Published On: Monday, March 23, 2020 | By:

Key factors that will guide market this week

After a 12% fall in benchmark indices last week, it is likely that the market is entering another subdued week. Rapidly rising coronavirus cases will be the biggest factor in steering share markets. Though the SEBI decisions on Friday to curb short-selling was a much-needed step may have unintended consequences, said experts.

Some important factors which may guide the market next week are:

Rapid rise in Coronavirus case: More disruptions of businesses in the coming days to contain the spreading virus is expected.Prolonged shutdowns leading to recession may not be far fetched imagination.

Crude price stabilisation: Last week crude prices fell by 20%. The US has announced a plan to increase crude stock to raise its strategic reserve to a maximum of 727 million barrels in the states of Louisiana and Texas. “With this announcement alone, they will lap up some 77 million barrels in the coming weeks and months, thus taking crude oil higher by 20 percent. If the US can do such smart maneuvering to stabilize commodity prices, it can be reasonably expected that equities too will soon find its feet,” experts opined. 

SEBI makes shorting tough: SEBI on 20th March halved position limits for certain stock futures, restricted short-selling of index derivatives and raised margin rates for some shares in a bid to curb "abnormally high" volatility amid the coronavirus pandemic. With SEBI's new curbs, more counters will come under the ban period as soon as the 95 percent limit is breached. However, there can be unintended consequences. The market is now oversold. Short covering may lead to sharp volatility. Also, when liquidity is low, selling in the cash market can lead to a crash in prices, according to experts.

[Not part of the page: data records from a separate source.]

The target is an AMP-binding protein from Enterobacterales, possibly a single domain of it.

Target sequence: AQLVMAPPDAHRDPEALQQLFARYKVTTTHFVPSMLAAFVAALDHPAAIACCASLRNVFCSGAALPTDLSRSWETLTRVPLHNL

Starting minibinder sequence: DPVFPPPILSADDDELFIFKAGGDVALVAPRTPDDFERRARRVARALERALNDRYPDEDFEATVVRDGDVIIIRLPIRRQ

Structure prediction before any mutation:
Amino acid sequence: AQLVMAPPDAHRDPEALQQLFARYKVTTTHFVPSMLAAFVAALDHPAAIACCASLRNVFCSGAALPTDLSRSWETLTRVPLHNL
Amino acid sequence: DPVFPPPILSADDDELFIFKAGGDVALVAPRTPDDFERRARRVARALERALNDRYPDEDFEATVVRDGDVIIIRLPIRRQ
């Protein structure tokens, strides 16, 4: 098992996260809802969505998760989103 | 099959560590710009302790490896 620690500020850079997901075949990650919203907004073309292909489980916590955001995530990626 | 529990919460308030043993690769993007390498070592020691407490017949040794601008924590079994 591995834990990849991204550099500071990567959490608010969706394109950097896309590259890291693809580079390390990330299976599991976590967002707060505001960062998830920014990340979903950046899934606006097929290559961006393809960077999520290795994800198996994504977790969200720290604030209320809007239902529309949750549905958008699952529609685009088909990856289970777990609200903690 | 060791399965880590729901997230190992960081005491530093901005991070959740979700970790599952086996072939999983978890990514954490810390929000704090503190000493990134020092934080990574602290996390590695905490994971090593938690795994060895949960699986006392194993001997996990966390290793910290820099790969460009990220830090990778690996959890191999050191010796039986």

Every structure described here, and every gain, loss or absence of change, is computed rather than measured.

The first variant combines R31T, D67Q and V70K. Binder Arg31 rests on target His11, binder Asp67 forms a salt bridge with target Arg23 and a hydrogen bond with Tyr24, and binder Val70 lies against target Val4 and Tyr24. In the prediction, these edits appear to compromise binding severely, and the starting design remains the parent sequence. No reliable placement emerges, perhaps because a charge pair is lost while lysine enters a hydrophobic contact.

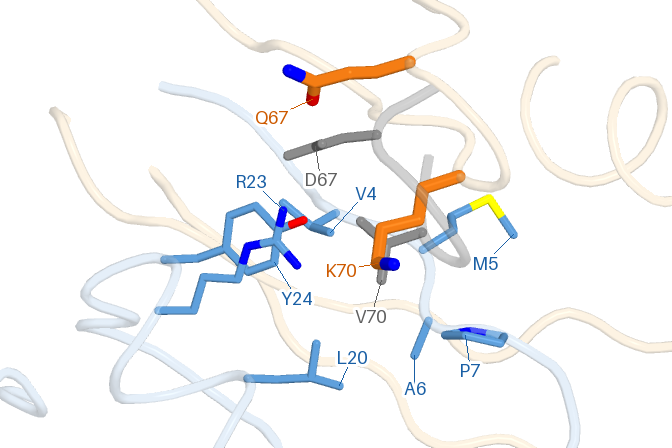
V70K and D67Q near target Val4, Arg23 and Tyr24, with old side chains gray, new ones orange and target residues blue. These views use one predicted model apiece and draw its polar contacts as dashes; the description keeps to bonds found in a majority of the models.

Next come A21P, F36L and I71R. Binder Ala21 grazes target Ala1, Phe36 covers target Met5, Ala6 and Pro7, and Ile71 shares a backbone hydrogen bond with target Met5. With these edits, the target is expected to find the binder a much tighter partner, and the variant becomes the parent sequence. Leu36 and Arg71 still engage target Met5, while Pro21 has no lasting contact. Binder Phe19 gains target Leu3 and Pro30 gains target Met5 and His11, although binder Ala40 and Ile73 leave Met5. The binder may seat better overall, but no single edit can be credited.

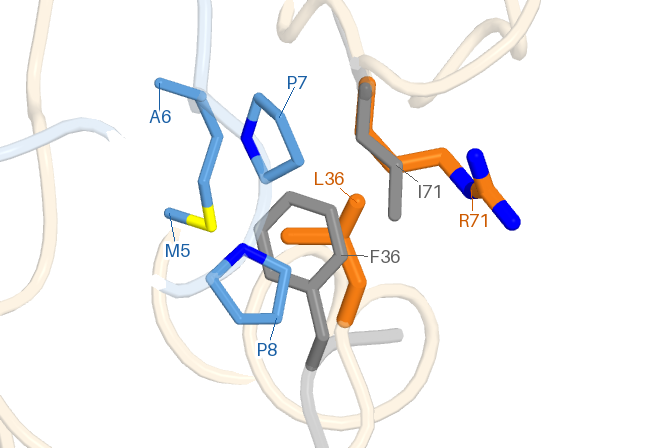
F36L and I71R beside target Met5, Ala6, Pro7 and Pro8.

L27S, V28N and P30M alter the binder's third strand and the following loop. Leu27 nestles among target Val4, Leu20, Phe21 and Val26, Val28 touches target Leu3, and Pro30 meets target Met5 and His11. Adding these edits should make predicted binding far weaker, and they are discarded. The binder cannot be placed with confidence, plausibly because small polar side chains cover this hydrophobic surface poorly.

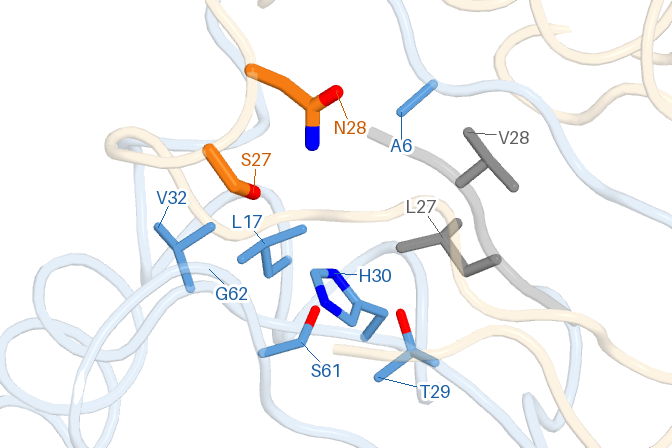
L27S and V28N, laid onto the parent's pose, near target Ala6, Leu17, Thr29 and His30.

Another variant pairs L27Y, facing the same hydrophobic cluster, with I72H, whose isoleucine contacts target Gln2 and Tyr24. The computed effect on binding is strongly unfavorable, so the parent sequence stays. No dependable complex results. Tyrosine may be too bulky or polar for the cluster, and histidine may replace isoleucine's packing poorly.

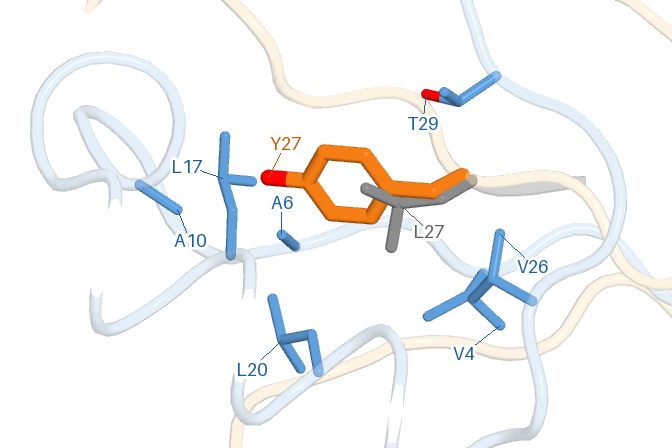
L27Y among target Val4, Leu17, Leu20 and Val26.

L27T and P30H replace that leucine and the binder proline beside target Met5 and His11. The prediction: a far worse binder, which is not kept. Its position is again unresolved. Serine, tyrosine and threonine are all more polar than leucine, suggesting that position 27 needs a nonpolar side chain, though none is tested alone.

FII selling: Foreign money managers are dumping blue chips in droves, hitting market sentiments. If they continue selling, which is likely as ETF redemptions have risen, the market can go further down.

Nifty expiry: March contracts of futures and options will expire on Thursday, which means the coming days could be volatile ones as traders will rush to either roll over or square their positions.

Technical point of view:Nifty index has moved too far too fast and became deep oversold hence bounces followed by selling emerging on the higher levels may be witnessed.